Civil right organisation

StopWatch is a joint venture between a range of civil society organizations, activist and human rights groups, academics, and campaigners in the United Kingdom (UK). StopWatch was established to address concerns about the use of Stop and Search powers by police in the UK with regards to the law, community relations, and civil rights. Its primary target is addressing the ethnic disproportionality in the use of stop and search. It also aims to review the use of Stop and Search powers that do not require reasonable suspicion to order a stop and search, such as Section 60 of the Criminal Justice and Public Order Act 1994, and to ensure monitoring and accountability are employed in conjunction with Stop and Search powers. In addition, it aims to promote methods of policing that do not have the same impact on civil liberties and community relations.

The StopWatch Campaign involves: Equanomics UK; Federation of Student Islamic Societies (FOSIS); Mannheim Centre for Criminology, LSE; Muslim Safety Forum; NACRO; Not Another Drop; Open Society Justice Initiative; Release; The Runnymede Trust; School of Law, King's College London; Second Wave; and Turning Point.

==History==
StopWatch began formation in the summer of 2010 in response to concerns about the use of a variety of stop and search powers. Following a ruling by the European Court of Human Rights that the power to search people without suspicion was illegal, amendments to Section 44 powers were proposed by the new Home Secretary Theresa May. Previously, police officers were, in certain defined areas, able to use anti-terrorism legislation to stop people without requiring reasonable suspicion that they were actually involved in terrorism. Under the new proposals, police officers would no longer have this license. However, StopWatch has drawn attention to changes to the Police and Criminal Evidence Act 1984, which would remove requirements for the collection of key data such as name, and whether any injury or damage resulted from the incident.
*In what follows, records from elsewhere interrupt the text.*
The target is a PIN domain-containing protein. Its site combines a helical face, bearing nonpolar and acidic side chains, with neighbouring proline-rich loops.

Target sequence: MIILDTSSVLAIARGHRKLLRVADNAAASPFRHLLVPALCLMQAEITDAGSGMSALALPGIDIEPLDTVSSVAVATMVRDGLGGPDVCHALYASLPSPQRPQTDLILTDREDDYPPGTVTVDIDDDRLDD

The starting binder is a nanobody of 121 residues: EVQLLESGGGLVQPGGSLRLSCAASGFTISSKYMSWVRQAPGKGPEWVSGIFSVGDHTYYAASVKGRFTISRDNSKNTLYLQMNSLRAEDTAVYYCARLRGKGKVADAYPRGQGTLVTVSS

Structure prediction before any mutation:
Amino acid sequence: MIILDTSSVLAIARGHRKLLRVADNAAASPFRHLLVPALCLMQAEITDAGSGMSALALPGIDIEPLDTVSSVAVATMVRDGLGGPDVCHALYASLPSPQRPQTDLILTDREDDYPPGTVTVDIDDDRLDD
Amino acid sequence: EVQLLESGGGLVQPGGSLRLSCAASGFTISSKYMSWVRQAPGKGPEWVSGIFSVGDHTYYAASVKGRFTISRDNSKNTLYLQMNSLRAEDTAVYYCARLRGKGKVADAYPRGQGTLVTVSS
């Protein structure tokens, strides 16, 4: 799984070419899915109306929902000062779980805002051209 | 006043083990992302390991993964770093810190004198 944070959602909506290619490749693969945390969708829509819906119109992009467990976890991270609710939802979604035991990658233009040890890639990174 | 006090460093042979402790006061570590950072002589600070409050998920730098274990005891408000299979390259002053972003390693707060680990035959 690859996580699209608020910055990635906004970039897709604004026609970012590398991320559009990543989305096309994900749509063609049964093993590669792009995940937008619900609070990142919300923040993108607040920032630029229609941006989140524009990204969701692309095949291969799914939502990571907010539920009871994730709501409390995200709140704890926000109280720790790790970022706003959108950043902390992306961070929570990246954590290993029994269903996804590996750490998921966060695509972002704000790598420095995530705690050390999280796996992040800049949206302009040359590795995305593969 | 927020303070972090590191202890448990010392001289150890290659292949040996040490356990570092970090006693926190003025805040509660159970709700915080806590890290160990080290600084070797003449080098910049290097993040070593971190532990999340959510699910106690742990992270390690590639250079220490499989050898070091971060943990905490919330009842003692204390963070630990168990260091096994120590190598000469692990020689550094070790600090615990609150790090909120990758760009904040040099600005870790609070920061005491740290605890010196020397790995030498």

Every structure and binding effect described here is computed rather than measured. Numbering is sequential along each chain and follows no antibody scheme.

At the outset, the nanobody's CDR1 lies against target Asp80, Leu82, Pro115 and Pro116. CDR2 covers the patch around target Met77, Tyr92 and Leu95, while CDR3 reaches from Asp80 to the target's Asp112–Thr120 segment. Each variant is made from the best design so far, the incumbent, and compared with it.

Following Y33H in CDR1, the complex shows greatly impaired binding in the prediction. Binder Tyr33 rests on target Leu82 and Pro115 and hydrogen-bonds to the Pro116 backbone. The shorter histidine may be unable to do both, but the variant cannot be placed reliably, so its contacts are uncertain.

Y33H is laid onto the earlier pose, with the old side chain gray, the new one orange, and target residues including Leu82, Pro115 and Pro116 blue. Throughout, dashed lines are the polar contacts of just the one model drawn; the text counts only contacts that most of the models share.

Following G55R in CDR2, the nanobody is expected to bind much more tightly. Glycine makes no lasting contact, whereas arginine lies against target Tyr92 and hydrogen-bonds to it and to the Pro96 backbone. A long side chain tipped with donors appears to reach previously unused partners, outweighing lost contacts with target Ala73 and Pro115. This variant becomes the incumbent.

StopWatch was officially launched on 18 October 2010 by Jesse Jackson at King's College London. Reverend Jackson has previously addressed similar issues in the US with his Rainbow PUSH coalition in New York.

One of StopWatch's key targets is a 50% reduction in dis-proportionality in stop and search figures. Since its formation, statistics were released indicating that Black people were 26 times more likely to be stopped and searched. Members claimed, however, that their aim is not to eliminate stop and search powers per se, but rather to help create a more responsible, and measured approach to its usage, as well as enhance police officers’ interaction with the public generally.